• [TASK DESCRIPTION]
Pictures stay out of the output. Return exactly the lines below from the one with "Interviewer: What about" down to the one with "Interviewer: And glutamine 56 to glutamate?", both included, and nothing more.

Records drawn from a dataset
*** Block opens ***

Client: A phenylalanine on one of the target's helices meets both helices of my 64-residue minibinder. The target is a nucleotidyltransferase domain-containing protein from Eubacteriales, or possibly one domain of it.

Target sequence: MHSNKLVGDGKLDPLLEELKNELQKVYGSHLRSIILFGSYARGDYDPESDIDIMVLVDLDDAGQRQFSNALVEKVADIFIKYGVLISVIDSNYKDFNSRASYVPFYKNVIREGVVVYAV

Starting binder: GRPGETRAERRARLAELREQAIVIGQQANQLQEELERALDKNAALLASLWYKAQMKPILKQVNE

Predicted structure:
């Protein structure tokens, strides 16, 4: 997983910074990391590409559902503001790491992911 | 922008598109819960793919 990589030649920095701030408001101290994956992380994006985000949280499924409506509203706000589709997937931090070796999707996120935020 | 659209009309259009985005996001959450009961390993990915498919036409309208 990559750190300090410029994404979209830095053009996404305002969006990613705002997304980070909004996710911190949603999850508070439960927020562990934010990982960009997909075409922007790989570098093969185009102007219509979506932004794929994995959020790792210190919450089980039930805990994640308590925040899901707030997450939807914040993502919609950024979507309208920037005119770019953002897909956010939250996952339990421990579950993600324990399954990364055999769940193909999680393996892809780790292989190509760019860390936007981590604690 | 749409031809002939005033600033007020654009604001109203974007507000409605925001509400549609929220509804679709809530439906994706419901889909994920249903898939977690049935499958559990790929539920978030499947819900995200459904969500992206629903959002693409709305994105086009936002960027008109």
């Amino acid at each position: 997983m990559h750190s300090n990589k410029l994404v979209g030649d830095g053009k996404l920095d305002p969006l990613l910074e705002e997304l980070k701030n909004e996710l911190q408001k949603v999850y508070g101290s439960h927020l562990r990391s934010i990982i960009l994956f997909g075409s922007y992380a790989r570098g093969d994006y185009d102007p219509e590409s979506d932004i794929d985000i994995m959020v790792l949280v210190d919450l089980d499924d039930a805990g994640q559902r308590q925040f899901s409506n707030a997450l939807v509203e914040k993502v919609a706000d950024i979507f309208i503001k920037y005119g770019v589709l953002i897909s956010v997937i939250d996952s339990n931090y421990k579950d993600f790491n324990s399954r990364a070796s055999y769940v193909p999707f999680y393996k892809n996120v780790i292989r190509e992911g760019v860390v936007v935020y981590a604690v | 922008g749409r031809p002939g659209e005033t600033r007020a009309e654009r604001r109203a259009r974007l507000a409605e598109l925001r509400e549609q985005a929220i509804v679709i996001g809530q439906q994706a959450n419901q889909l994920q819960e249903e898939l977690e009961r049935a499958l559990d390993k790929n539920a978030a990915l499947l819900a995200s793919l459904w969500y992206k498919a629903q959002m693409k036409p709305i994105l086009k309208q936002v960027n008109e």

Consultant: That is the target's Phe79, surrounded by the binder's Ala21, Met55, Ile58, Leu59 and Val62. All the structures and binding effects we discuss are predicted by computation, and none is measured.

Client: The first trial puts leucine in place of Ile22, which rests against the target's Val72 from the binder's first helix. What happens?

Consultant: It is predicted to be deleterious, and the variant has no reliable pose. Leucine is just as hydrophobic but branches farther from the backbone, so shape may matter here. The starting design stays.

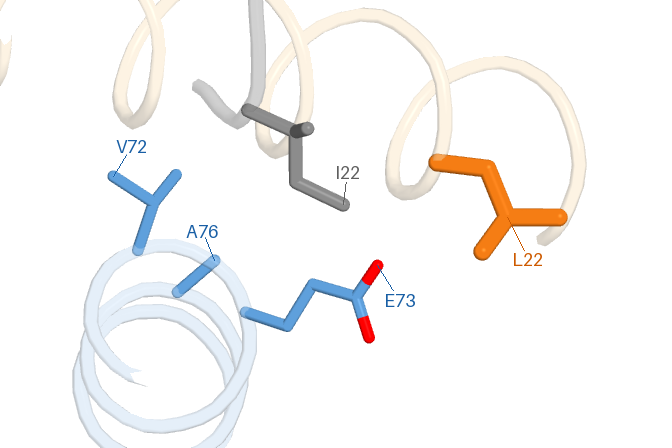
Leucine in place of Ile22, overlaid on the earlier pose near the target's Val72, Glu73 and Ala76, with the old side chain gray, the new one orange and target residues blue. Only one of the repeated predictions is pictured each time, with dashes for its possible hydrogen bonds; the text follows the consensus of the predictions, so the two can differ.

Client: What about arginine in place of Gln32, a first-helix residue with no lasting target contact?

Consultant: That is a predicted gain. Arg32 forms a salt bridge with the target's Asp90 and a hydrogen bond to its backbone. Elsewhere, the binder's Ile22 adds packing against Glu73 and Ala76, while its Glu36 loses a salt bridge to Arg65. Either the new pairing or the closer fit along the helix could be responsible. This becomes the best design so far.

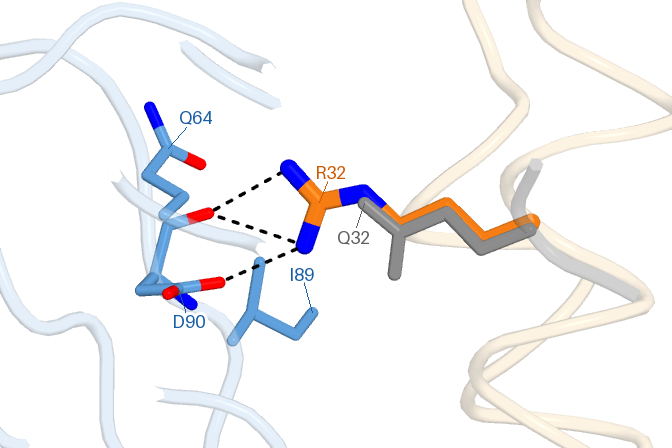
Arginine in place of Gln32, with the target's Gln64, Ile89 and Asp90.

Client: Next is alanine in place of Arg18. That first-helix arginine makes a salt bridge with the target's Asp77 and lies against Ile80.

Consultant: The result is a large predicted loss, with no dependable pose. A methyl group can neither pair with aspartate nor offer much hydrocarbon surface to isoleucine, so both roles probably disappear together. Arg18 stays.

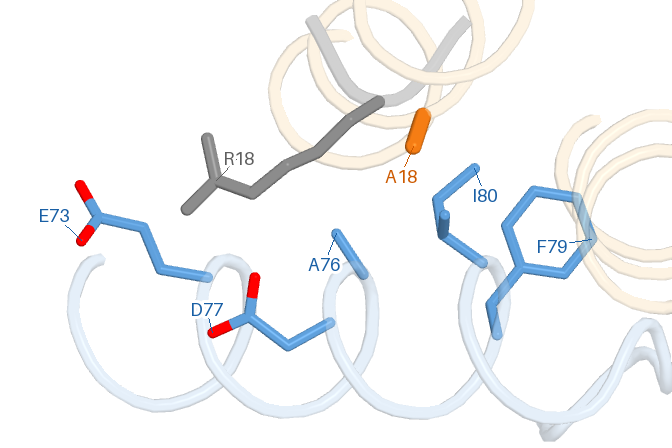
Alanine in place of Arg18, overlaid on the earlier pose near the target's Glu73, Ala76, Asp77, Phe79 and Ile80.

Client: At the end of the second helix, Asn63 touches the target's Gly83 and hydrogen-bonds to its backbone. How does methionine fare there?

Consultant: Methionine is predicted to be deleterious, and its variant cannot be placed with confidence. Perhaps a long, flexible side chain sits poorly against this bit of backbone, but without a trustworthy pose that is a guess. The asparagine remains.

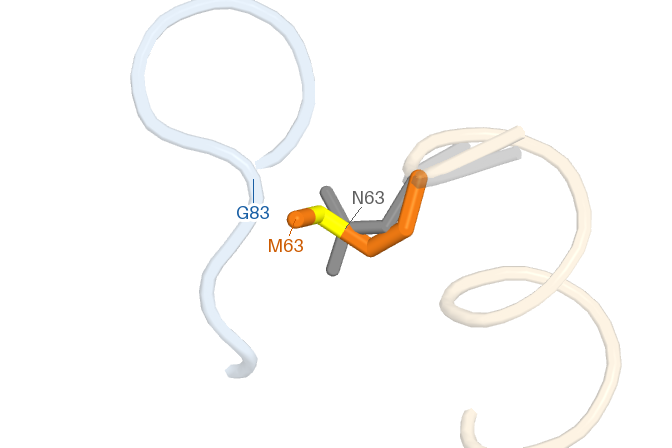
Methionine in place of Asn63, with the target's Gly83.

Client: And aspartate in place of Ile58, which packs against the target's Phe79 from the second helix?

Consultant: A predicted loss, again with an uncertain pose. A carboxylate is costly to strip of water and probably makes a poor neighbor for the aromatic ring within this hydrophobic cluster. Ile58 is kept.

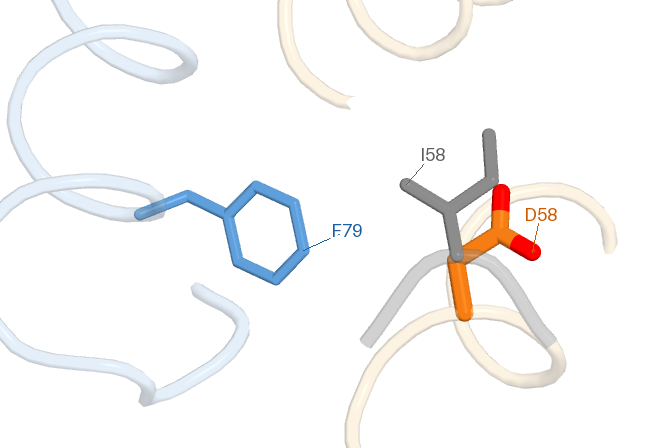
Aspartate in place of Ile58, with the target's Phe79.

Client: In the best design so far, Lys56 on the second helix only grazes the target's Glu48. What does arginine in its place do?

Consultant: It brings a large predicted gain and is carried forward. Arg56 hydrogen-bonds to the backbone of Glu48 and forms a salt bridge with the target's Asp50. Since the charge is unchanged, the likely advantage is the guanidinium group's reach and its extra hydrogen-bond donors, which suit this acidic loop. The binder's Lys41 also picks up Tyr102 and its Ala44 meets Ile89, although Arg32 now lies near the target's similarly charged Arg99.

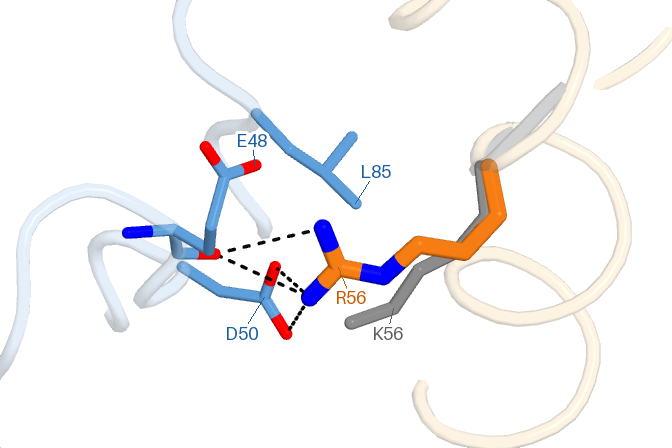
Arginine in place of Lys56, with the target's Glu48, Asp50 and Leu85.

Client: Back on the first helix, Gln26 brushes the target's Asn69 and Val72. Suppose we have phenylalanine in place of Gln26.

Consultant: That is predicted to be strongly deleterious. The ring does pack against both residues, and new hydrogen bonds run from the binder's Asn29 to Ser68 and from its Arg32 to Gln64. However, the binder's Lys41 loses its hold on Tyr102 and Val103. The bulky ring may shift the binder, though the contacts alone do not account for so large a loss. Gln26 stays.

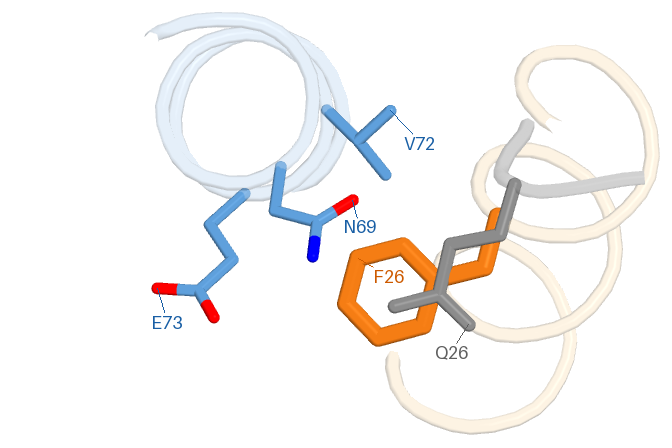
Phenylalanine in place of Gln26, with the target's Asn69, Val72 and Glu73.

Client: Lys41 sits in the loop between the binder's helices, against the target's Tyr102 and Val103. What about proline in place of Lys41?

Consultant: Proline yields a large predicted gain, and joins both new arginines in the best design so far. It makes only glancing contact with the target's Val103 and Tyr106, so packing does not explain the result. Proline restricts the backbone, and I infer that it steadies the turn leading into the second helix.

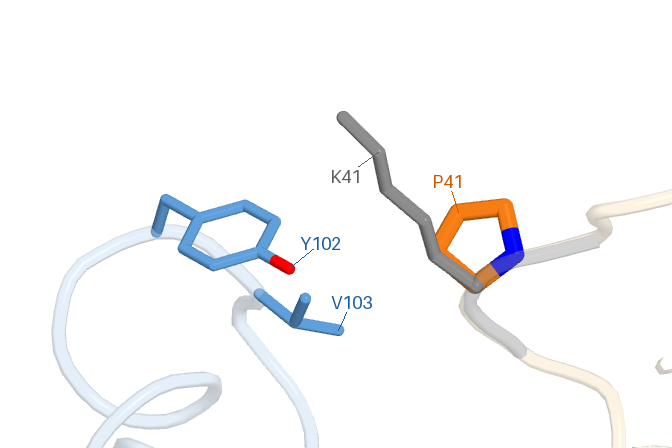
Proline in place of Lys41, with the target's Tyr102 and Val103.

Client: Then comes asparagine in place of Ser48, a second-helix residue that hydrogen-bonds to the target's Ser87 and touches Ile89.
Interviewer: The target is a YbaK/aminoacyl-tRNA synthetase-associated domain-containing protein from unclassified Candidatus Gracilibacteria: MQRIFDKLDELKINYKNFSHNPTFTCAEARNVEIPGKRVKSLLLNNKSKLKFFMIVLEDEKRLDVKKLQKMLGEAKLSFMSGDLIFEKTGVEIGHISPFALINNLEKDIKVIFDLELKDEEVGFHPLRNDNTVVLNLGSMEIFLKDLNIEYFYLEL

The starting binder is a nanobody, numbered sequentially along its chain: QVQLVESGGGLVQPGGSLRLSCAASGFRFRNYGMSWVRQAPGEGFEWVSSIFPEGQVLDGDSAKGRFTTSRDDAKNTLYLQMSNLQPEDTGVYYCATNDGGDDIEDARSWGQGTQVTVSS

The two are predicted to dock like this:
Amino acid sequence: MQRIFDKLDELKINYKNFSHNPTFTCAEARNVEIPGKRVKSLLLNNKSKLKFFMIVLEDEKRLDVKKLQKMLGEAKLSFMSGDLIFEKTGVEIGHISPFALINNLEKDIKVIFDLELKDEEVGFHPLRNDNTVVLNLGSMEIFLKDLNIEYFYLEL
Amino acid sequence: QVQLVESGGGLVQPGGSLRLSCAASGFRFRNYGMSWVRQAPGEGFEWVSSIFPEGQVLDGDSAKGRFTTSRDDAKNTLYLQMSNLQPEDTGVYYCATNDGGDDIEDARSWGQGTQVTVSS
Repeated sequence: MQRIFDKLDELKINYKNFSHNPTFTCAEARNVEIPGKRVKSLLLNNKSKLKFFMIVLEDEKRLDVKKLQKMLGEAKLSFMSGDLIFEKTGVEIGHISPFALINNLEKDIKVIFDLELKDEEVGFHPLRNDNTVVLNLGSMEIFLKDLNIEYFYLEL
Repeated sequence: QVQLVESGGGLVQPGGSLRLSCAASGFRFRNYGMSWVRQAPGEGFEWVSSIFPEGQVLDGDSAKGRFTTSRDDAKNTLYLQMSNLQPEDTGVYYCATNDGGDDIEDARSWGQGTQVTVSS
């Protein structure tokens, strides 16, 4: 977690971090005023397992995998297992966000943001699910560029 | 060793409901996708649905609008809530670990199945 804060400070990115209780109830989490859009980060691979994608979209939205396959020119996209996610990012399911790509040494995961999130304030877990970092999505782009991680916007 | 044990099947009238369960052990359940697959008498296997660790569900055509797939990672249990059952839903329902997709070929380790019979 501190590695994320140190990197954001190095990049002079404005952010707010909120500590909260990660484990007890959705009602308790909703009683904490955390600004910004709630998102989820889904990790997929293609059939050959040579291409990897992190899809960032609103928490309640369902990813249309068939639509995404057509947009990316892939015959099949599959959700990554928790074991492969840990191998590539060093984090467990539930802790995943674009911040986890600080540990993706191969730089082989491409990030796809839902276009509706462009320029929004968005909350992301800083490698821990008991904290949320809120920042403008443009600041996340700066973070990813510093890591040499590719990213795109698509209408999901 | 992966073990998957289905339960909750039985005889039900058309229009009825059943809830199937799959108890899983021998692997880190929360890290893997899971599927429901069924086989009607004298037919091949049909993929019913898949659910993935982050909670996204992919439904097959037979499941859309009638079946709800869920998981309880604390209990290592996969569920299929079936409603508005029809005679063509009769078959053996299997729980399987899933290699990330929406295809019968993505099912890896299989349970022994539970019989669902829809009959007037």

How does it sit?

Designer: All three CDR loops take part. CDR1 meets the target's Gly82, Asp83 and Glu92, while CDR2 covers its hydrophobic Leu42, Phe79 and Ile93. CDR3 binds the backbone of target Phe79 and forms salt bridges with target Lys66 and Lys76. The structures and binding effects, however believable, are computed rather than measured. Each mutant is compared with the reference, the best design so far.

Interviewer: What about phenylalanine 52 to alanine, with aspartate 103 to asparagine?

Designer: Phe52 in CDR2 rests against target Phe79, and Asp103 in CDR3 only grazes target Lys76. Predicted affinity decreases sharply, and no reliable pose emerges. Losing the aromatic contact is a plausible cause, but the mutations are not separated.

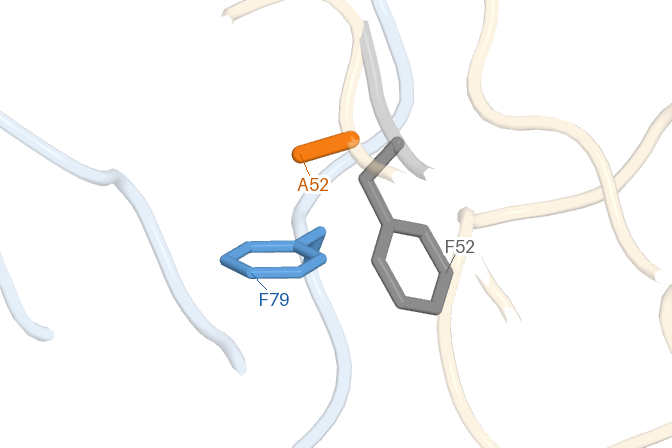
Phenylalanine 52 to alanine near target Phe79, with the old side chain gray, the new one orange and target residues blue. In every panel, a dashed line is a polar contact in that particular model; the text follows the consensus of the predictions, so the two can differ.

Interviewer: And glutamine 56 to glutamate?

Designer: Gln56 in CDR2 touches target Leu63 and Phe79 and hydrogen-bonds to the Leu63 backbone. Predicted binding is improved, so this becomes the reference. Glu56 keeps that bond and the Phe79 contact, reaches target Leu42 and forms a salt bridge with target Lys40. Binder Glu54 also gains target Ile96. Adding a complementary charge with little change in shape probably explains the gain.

*** Block closes ***

• [ANSWER TO THE PROBLEM]
Interviewer: What about phenylalanine 52 to alanine, with aspartate 103 to asparagine?

Designer: Phe52 in CDR2 rests against target Phe79, and Asp103 in CDR3 only grazes target Lys76. Predicted affinity decreases sharply, and no reliable pose emerges. Losing the aromatic contact is a plausible cause, but the mutations are not separated.

Phenylalanine 52 to alanine near target Phe79, with the old side chain gray, the new one orange and target residues blue. In every panel, a dashed line is a polar contact in that particular model; the text follows the consensus of the predictions, so the two can differ.

Interviewer: And glutamine 56 to glutamate?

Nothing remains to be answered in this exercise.